HiddenTriangles discuss it
Used as: Division One - Level Three:
Value 1000
Submission Rate 12 / 210 (5.71%)
Success Rate 4 / 12 (33.33%)
High Score tomek for 706.19 points (20 mins 10 secs)
Average Score 548.50 (for 4 correct submissions)

A good observation to make is that with any three given segments, you can form at most one triangle. From this, the first idea that comes to mind is to iterate through all the possible sets of three segments and count whether or not it is possible to make a triangle. To do this, you take all the three combinations of two out of three segments and check their point of intersection. If you get an intersection in all the cases and the intersection points do not coincide, a triangle has been found!
But ... it may happen that you need more than three segments to find a certain triangle. This is the trickiest part of the problem and one way to solve this is to 'extend' each segment to its maximum possible length. This means to merge the segments that have the same orientation and share at least one point (two segments may have one segment in common or one may even be contained in the other). This merging process has to be applied until no more merges can be made, otherwise you may miss the cases when there are a lot of segments lying on the same 'line'. Also, make sure to delete the segments that have been used for merging, or you may risk counting the same triangle more than once.

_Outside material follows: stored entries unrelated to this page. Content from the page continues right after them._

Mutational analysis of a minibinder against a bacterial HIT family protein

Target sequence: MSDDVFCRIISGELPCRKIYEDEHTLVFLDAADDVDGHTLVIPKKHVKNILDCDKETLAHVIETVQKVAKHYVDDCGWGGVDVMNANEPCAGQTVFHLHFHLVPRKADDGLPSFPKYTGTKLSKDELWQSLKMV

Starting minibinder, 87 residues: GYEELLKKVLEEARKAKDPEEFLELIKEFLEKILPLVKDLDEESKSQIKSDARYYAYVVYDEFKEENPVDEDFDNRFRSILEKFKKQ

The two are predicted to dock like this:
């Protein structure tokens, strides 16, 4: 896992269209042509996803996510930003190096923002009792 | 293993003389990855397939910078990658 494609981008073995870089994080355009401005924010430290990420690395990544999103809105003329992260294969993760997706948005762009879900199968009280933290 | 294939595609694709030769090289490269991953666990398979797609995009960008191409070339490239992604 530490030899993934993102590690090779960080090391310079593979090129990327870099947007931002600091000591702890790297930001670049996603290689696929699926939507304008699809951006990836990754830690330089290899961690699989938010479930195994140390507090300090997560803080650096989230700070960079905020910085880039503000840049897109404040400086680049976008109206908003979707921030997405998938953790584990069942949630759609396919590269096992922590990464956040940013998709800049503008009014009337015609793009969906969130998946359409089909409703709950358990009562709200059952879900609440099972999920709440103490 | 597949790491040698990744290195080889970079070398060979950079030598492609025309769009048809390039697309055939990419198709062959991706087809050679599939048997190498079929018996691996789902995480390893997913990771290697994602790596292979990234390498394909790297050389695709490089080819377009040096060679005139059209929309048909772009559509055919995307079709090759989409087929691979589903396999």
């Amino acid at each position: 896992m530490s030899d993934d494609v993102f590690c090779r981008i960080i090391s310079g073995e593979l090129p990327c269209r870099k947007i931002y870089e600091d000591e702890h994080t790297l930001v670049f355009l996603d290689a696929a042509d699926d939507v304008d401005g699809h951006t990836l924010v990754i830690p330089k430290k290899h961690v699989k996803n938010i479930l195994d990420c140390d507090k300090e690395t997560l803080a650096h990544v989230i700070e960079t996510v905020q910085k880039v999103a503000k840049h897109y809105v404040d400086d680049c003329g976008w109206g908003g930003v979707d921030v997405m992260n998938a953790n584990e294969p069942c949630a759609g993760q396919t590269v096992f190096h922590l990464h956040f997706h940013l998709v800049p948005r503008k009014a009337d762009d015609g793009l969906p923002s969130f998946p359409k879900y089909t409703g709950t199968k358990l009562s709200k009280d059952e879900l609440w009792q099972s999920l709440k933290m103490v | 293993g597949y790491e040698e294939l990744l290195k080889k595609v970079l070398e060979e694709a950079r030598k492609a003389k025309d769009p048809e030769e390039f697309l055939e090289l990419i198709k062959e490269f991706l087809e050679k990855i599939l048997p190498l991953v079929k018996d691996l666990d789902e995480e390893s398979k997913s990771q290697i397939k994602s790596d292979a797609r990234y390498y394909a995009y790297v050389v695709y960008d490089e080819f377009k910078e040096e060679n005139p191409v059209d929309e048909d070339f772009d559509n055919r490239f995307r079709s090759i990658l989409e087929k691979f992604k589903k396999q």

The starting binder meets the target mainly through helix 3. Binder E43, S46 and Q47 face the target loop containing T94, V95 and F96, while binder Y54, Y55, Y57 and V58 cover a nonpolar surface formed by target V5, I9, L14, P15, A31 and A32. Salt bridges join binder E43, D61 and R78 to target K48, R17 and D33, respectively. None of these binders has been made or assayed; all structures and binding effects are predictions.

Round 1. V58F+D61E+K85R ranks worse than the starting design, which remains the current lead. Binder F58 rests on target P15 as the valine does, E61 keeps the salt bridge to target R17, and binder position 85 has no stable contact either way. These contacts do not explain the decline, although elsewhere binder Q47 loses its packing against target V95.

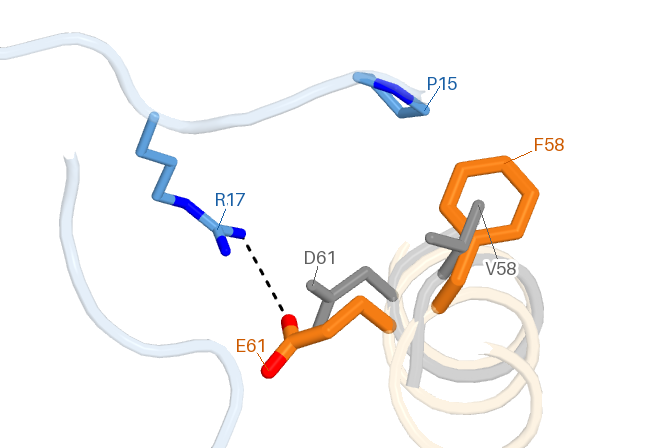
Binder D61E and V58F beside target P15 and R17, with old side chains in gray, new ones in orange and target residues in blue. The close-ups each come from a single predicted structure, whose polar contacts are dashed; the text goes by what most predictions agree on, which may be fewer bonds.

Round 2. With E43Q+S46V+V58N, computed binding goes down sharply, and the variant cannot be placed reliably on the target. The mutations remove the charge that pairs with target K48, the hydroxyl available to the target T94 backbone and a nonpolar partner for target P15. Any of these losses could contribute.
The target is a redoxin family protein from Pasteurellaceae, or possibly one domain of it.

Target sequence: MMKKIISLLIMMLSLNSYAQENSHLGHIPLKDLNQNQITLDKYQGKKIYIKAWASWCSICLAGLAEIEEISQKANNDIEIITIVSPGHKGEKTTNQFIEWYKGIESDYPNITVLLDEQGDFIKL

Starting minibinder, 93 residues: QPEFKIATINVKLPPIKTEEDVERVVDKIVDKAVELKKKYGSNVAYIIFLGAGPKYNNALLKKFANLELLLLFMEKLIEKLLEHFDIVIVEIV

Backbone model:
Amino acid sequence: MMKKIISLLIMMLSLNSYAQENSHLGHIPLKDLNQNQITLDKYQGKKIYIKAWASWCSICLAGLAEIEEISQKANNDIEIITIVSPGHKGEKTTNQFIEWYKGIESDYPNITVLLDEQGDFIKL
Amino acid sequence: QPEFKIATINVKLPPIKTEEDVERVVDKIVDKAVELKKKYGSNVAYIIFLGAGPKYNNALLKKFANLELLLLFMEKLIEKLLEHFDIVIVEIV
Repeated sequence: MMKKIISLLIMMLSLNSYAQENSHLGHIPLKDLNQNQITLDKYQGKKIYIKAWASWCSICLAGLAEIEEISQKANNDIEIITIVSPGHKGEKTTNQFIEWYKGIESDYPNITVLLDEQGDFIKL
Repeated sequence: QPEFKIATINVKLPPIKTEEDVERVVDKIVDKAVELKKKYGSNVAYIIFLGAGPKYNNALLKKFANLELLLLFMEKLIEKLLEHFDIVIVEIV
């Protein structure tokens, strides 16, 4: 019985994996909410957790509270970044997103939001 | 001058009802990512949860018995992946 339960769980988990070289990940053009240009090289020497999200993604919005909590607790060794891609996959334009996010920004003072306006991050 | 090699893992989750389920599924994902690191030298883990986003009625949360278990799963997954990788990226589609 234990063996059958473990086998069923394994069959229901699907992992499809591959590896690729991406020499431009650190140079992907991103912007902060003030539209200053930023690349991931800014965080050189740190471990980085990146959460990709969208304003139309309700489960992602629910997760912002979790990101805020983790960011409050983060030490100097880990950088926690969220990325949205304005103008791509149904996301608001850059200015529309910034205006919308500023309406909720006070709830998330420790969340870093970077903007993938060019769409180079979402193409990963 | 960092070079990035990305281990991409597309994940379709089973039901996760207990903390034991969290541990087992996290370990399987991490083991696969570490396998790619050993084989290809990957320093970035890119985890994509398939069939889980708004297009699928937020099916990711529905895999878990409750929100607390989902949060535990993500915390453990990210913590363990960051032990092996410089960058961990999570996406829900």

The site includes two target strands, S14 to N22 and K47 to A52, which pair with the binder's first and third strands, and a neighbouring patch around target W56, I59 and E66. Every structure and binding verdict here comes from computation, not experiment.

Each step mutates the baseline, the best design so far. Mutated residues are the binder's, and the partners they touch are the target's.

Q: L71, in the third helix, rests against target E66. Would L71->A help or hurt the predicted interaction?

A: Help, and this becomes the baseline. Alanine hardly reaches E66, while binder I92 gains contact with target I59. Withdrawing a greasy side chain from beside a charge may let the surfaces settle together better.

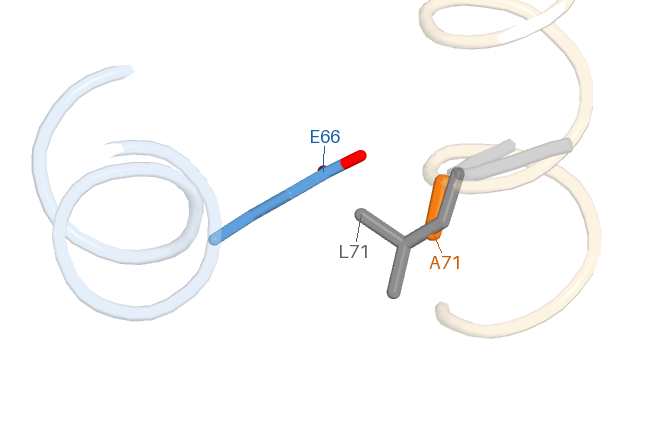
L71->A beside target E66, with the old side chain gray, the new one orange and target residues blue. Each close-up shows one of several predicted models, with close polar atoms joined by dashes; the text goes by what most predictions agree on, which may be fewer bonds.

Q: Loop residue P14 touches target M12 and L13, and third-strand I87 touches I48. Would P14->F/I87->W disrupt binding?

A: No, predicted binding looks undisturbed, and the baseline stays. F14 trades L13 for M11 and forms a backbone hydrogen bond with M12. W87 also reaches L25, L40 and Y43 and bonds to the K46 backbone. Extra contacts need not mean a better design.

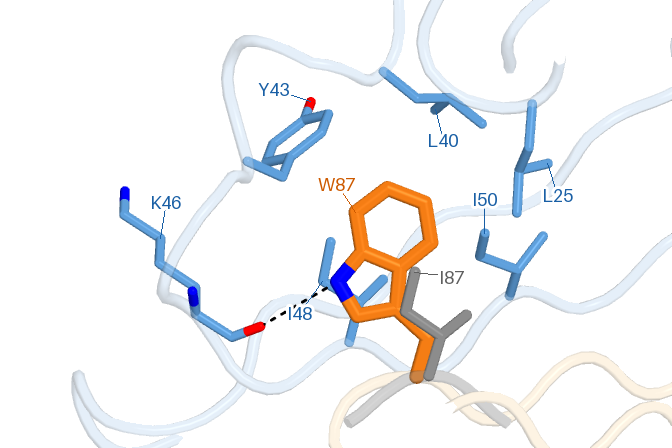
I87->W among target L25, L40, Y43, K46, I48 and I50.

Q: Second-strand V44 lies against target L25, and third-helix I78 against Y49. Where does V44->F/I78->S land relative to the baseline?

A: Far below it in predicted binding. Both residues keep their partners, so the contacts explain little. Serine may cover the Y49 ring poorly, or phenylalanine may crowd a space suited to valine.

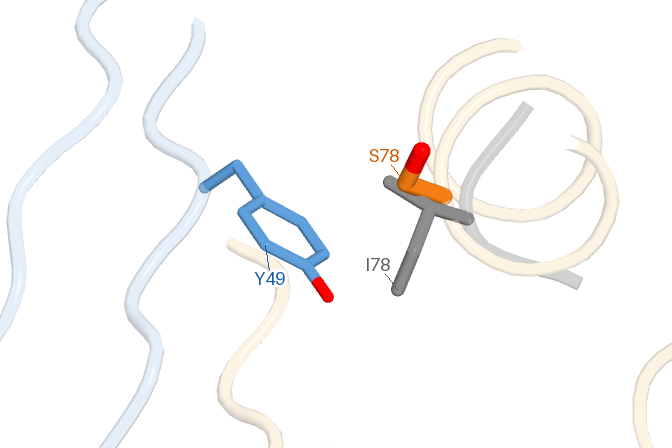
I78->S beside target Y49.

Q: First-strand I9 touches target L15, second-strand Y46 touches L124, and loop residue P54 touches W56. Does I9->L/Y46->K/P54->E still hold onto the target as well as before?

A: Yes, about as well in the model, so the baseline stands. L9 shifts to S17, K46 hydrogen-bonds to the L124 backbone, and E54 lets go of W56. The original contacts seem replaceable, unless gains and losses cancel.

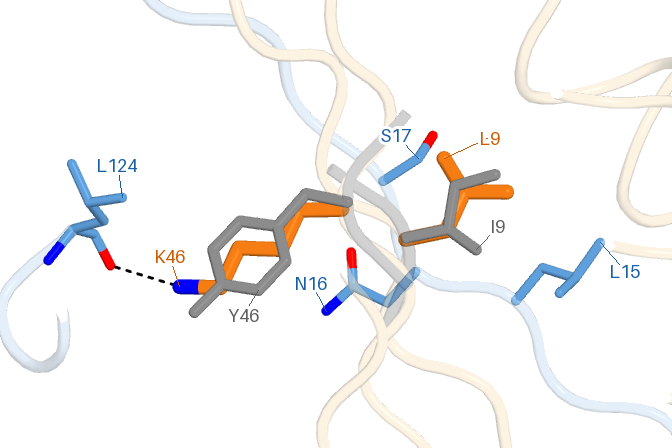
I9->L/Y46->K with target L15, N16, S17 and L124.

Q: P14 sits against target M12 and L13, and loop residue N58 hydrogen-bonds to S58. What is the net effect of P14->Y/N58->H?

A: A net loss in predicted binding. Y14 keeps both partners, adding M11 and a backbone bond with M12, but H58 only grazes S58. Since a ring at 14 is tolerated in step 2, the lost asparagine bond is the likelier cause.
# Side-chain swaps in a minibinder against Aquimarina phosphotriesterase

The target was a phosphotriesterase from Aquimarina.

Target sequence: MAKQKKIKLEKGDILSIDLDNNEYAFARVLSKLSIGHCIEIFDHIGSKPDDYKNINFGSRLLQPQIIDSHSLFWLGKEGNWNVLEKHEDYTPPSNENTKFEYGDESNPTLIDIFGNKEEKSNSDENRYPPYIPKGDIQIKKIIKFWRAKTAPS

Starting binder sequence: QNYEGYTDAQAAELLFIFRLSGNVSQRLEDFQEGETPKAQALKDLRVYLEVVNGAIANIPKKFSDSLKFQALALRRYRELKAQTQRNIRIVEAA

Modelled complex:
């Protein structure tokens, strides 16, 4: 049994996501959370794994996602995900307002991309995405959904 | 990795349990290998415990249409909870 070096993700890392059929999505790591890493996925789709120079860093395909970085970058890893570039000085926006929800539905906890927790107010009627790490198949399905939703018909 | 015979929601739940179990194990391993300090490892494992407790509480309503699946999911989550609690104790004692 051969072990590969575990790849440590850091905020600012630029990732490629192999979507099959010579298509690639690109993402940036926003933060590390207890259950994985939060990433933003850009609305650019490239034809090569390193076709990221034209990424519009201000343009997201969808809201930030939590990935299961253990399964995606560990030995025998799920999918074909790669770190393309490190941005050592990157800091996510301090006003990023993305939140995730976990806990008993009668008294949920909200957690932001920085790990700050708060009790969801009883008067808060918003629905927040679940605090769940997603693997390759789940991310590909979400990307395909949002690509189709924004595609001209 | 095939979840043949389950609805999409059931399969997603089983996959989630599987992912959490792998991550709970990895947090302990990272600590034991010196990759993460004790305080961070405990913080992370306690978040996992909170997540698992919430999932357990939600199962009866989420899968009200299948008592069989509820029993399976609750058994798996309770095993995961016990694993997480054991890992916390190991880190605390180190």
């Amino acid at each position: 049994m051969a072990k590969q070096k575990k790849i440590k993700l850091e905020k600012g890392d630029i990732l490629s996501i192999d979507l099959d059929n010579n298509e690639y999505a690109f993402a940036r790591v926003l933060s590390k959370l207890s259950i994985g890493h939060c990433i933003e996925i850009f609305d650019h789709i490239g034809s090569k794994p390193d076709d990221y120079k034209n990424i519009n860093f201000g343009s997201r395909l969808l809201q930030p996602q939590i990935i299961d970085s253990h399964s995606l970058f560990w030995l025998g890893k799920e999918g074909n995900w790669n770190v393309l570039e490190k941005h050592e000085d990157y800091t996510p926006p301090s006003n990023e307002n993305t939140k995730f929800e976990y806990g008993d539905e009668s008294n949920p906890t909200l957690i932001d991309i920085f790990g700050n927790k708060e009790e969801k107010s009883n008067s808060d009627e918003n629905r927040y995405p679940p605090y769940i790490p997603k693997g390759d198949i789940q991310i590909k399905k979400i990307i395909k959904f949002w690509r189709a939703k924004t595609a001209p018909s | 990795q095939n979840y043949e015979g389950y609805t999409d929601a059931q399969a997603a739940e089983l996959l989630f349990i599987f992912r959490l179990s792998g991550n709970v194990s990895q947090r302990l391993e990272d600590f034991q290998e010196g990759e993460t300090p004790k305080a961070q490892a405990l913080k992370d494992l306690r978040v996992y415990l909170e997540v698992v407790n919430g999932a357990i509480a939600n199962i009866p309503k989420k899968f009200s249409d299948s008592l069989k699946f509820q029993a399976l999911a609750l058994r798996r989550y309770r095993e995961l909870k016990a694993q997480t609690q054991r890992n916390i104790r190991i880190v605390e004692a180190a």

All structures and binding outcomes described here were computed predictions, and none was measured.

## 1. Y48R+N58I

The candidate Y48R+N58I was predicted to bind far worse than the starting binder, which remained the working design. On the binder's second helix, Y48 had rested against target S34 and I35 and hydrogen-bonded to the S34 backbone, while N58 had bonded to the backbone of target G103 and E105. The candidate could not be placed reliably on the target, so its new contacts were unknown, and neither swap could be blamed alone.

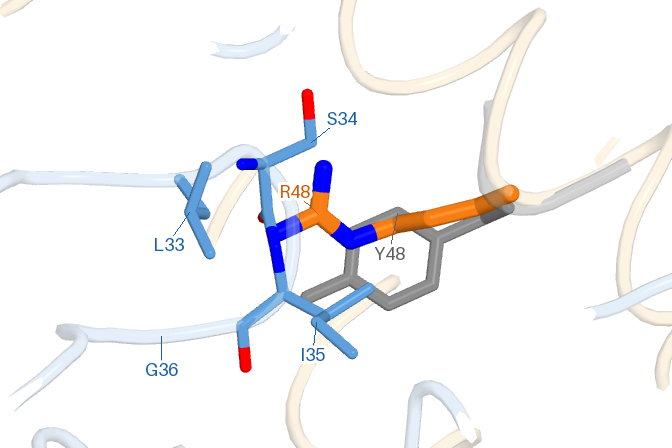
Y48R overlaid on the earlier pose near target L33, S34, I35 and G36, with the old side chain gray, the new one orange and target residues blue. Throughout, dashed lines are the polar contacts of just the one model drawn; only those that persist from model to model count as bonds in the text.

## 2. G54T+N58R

Because of the relatively small constraints, it is also possible to consider a 400*400 grid and take every possible segment of length 1 to check whether it can be drawn or not from the initial given segments. This approach is feasible as you know from the problem statement that a segment can either be parallel or form a 45 degree angle with one of the axes. There are a lot of ways to go from here, see tomek's implementation for a clean solution.